Потом прибыла первая партия рядовых, и она приятно удивила. По опыту, Кесри знал, что обычно в “баламтёры” заморской службы отдают своего рода брак: неумех, лодырей, шалопаев и пьяниц, от которых всякая воинская часть только рада избавиться. Но эти волонтеры были не так уж плохи – по большей части амбициозные юноши, желавшие повидать мир и продвинуться по службе, о чем некогда мечтал и сам Кесри.
Правда, все они были неопытны и прежде служили в разных родах войск. Кесри понимал, что создать слаженную боевую единицу из толпы, собранной с бору по сосенке, будет непросто.
Но вот началась серьезная муштра, и Кесри обнаружил, что в этой волонтерской пестроте есть свои плюсы, выражавшиеся в отсутствии родственных связей между сипаями. Их можно было гонять до одури и наказывать, не опасаясь докучного вмешательства всяких дядьев и кузенов. Вкус власти пьянил, Кесри как будто стал заминдаром и субедаром в одном лице.
Раньше его поражала железная дисциплина в европейских полках. Как, гадал он, иноземные унтер-офицеры умудряются превратить солдат в послушные механизмы? Теперь он понял, что обрыв связей с внешним миром – первый шаг в создании такого подразделения. В обычных туземных войсках это было невозможно из-за слишком крепких уз солдат со своими общинами.
Здесь же все обитали в непривычных условиях. Никто из сипаев прежде в казарме не жил и теперь вел себя совершенно иначе. Кесри делил комнату с четырьмя найками и уже через неделю знал о них столько всякого, чего никогда не ведал о своих подчиненных.
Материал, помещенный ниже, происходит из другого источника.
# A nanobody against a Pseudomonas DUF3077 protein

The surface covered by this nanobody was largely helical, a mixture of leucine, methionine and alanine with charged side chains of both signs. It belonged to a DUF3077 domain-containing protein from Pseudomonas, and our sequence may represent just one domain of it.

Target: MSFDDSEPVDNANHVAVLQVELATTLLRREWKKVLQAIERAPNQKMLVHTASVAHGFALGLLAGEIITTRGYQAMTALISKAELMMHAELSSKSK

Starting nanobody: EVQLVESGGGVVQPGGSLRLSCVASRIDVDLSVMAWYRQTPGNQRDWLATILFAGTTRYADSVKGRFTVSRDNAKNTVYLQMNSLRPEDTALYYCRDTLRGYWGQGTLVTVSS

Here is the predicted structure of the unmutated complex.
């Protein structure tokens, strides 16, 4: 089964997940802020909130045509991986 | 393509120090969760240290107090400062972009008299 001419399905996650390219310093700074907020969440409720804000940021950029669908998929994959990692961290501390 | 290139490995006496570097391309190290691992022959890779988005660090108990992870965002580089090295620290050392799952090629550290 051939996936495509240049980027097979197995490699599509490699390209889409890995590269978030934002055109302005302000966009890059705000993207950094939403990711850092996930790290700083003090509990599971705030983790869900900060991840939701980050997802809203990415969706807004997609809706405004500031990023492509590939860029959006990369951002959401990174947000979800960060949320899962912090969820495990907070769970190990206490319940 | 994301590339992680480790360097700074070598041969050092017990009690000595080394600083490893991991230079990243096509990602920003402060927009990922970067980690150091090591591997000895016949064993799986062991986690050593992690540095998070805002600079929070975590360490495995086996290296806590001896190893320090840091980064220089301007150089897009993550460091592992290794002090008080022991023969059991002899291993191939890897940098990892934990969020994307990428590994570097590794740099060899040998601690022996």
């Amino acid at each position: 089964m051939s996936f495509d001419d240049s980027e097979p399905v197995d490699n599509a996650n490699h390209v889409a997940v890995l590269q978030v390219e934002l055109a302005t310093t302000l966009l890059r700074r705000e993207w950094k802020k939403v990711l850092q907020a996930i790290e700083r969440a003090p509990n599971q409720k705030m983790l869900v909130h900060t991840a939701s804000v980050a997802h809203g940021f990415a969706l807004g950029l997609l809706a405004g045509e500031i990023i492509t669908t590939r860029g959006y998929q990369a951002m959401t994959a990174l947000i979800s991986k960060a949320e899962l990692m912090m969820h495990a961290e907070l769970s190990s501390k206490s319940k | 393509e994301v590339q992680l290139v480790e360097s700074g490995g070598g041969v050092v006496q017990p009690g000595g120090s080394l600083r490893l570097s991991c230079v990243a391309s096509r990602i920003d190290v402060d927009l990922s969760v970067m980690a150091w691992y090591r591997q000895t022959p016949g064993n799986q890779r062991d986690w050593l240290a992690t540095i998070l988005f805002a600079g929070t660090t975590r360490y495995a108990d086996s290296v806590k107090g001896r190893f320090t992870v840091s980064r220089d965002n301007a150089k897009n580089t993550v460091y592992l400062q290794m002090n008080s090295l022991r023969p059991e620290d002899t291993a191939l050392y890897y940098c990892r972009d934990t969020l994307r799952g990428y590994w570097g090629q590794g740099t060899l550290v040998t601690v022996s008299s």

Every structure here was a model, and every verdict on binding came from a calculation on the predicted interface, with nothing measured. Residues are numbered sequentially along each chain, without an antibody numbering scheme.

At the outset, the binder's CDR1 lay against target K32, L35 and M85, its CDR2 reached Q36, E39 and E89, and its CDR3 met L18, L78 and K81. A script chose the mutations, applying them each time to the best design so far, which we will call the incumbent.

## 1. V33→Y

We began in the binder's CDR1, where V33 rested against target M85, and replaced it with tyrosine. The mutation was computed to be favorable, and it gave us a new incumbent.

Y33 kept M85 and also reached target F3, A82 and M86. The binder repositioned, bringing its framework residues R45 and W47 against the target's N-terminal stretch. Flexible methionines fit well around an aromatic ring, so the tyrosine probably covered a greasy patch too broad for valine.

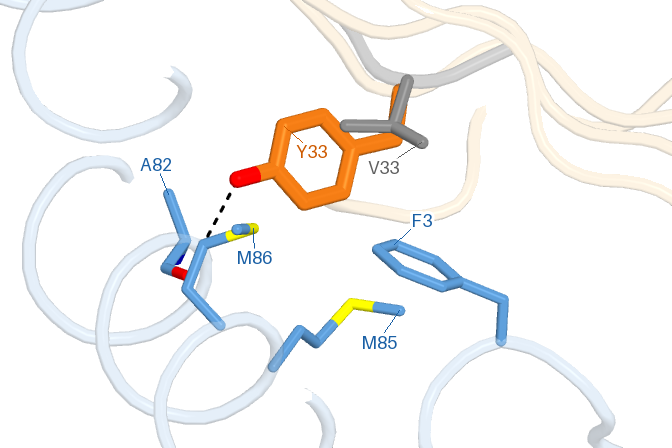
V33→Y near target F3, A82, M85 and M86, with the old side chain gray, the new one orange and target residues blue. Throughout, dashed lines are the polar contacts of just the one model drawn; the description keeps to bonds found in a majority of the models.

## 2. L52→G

Родом из разных мест – Авадха, Митхилы, Бходжпури и горных районов, унтер-офицеры были различных каст: брамины, раджпуты, ахиры, курми[50] и прочие. Поначалу кое-кто возроптал, не желая сидеть за одним столом с представителем низкой касты, но Кесри моментально пресек эти недовольства: иль забыли, что поплывете морем? А корабль – это вам не родная деревня. И все в таком духе. Вскоре унтеры сняли свои претензии, чем подали хороший пример бойцам, как ужиться друг с другом.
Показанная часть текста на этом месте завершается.